Data section:
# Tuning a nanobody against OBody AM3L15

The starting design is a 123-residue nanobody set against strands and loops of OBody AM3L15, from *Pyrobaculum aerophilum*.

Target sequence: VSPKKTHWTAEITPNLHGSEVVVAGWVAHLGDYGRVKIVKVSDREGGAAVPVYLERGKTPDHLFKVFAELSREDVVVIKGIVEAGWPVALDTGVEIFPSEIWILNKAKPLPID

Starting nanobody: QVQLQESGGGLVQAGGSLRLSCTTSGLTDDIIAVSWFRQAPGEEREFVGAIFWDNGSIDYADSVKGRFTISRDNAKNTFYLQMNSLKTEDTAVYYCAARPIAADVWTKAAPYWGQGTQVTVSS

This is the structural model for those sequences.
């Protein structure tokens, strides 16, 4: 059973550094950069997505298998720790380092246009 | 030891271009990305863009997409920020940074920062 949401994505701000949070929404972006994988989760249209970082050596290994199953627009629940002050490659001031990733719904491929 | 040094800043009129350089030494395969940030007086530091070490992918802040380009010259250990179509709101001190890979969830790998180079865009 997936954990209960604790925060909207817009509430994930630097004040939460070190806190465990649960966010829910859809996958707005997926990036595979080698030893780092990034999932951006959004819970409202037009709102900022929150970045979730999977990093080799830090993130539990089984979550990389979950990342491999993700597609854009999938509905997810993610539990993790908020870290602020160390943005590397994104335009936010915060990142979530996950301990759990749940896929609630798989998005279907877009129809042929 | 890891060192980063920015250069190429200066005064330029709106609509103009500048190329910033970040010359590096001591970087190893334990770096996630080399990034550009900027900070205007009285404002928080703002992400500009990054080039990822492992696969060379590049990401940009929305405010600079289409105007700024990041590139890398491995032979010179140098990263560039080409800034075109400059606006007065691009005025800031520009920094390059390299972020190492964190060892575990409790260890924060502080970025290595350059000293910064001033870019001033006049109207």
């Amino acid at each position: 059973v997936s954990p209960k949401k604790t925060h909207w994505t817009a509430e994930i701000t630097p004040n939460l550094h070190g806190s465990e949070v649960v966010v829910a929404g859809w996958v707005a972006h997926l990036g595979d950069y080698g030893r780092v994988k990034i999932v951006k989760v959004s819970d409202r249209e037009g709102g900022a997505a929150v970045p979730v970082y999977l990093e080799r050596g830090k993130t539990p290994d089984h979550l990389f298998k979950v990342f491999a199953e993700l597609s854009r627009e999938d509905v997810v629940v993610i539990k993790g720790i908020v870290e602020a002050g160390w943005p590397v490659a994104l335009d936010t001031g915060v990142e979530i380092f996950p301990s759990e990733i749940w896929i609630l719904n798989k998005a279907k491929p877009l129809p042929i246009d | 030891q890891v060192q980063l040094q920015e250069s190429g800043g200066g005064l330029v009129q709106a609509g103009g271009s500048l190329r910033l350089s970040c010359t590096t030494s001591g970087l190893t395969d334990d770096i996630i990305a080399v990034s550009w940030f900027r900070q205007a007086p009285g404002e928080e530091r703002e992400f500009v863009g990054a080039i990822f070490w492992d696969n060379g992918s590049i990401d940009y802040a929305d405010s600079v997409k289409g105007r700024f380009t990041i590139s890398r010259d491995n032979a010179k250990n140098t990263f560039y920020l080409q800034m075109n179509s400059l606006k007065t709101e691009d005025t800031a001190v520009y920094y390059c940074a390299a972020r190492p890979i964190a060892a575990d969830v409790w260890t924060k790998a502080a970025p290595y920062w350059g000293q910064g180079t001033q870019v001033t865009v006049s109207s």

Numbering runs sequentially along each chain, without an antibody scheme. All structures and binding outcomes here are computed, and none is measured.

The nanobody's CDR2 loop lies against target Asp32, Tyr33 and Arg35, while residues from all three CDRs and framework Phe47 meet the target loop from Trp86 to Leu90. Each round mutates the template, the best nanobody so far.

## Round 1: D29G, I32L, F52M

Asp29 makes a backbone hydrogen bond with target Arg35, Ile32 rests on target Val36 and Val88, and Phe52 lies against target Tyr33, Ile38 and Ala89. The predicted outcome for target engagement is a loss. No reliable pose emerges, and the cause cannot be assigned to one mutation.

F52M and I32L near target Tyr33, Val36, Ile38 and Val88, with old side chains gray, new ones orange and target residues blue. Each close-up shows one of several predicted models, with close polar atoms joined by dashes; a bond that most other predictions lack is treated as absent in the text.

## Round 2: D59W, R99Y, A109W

Directions for this task: Starting with the line that has "## Round 1: D29G, I32L, F52M", print each remaining line of the listing exactly.

Expected answer:
## Round 1: D29G, I32L, F52M

Asp29 makes a backbone hydrogen bond with target Arg35, Ile32 rests on target Val36 and Val88, and Phe52 lies against target Tyr33, Ile38 and Ala89. The predicted outcome for target engagement is a loss. No reliable pose emerges, and the cause cannot be assigned to one mutation.

F52M and I32L near target Tyr33, Val36, Ile38 and Val88, with old side chains gray, new ones orange and target residues blue. Each close-up shows one of several predicted models, with close polar atoms joined by dashes; a bond that most other predictions lack is treated as absent in the text.

## Round 2: D59W, R99Y, A109W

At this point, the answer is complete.